What you will do: Only one stretch of the records below should be repeated. It starts with the line containing "Q: L17, in the" and goes on through the line containing "Q: N54, in the", exactly as written.

(Extracted records)
+===+
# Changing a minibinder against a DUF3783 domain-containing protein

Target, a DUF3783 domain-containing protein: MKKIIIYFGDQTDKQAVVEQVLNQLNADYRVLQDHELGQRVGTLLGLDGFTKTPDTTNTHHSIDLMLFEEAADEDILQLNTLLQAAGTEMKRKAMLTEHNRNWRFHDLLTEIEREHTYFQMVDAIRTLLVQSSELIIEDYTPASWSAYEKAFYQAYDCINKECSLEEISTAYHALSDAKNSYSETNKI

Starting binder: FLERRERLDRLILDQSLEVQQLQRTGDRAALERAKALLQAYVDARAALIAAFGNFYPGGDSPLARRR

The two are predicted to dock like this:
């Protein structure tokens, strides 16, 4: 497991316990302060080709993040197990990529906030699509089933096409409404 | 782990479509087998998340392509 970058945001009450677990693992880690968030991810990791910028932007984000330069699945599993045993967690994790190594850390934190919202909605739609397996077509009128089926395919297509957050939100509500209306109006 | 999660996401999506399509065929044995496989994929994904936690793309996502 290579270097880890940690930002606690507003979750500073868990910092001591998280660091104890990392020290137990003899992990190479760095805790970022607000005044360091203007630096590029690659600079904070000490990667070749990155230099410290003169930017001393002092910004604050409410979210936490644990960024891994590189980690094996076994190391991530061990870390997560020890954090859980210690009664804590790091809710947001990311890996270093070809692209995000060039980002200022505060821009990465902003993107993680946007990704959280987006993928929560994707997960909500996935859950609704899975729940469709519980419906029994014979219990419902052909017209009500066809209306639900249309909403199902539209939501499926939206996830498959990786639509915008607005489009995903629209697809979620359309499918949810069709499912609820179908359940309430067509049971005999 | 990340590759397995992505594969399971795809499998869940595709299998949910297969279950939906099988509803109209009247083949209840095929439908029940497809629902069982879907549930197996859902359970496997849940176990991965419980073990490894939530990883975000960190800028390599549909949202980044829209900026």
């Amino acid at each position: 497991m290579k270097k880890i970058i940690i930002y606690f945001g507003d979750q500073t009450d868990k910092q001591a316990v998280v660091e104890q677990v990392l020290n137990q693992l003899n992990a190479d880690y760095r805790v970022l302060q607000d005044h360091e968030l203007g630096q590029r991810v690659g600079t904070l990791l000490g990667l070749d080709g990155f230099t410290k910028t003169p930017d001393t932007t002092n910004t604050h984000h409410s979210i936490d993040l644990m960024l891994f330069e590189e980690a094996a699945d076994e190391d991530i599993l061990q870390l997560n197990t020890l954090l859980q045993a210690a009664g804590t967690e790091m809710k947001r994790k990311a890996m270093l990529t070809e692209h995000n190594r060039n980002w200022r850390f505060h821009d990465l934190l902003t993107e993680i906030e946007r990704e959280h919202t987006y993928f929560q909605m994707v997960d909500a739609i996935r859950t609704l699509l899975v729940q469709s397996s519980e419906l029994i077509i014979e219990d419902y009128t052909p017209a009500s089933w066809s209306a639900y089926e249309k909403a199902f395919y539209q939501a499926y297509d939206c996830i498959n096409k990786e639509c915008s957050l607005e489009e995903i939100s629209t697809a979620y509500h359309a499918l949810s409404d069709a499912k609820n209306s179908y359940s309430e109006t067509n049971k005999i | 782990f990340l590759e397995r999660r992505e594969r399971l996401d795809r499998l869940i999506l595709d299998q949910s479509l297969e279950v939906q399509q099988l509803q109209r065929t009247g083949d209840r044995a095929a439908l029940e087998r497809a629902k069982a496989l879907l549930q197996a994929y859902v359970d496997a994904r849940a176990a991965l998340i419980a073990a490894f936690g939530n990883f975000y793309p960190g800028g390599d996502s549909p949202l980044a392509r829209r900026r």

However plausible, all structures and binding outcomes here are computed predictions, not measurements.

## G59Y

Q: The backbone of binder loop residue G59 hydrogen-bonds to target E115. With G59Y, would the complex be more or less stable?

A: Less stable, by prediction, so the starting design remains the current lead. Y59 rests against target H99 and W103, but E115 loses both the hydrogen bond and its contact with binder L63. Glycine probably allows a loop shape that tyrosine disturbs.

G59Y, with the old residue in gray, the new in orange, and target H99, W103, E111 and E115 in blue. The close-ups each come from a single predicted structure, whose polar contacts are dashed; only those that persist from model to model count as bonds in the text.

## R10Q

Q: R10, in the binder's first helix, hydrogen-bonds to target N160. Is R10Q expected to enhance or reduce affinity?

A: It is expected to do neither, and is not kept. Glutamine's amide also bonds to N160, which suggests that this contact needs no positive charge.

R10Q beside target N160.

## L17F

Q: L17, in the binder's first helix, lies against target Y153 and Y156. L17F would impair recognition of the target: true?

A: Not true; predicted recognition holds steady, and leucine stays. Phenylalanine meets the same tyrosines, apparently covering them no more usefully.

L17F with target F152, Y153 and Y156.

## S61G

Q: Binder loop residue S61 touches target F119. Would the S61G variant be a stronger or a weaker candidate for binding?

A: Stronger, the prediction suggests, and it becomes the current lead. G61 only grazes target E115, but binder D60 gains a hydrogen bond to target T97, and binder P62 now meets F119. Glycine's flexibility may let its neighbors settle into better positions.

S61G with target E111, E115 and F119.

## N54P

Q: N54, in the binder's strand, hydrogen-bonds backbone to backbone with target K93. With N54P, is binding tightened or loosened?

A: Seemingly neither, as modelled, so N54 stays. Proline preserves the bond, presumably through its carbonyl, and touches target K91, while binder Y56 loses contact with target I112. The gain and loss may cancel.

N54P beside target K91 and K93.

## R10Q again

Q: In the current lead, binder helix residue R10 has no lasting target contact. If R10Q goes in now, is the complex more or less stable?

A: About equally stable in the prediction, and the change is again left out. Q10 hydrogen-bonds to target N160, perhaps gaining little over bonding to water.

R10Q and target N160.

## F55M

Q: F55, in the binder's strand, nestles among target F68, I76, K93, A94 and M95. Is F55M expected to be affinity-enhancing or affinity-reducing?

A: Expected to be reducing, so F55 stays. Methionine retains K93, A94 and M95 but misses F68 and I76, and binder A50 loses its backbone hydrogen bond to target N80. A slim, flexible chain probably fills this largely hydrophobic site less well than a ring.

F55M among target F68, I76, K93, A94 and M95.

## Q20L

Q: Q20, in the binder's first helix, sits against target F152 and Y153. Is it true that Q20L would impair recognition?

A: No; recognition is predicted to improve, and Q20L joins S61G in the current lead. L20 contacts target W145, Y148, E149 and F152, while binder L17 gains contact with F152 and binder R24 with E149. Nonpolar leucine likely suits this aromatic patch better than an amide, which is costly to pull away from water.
+===+
Your solution:
Q: L17, in the binder's first helix, lies against target Y153 and Y156. L17F would impair recognition of the target: true?

A: Not true; predicted recognition holds steady, and leucine stays. Phenylalanine meets the same tyrosines, apparently covering them no more usefully.

L17F with target F152, Y153 and Y156.

## S61G

Q: Binder loop residue S61 touches target F119. Would the S61G variant be a stronger or a weaker candidate for binding?

A: Stronger, the prediction suggests, and it becomes the current lead. G61 only grazes target E115, but binder D60 gains a hydrogen bond to target T97, and binder P62 now meets F119. Glycine's flexibility may let its neighbors settle into better positions.

S61G with target E111, E115 and F119.

## N54P

Q: N54, in the binder's strand, hydrogen-bonds backbone to backbone with target K93. With N54P, is binding tightened or loosened?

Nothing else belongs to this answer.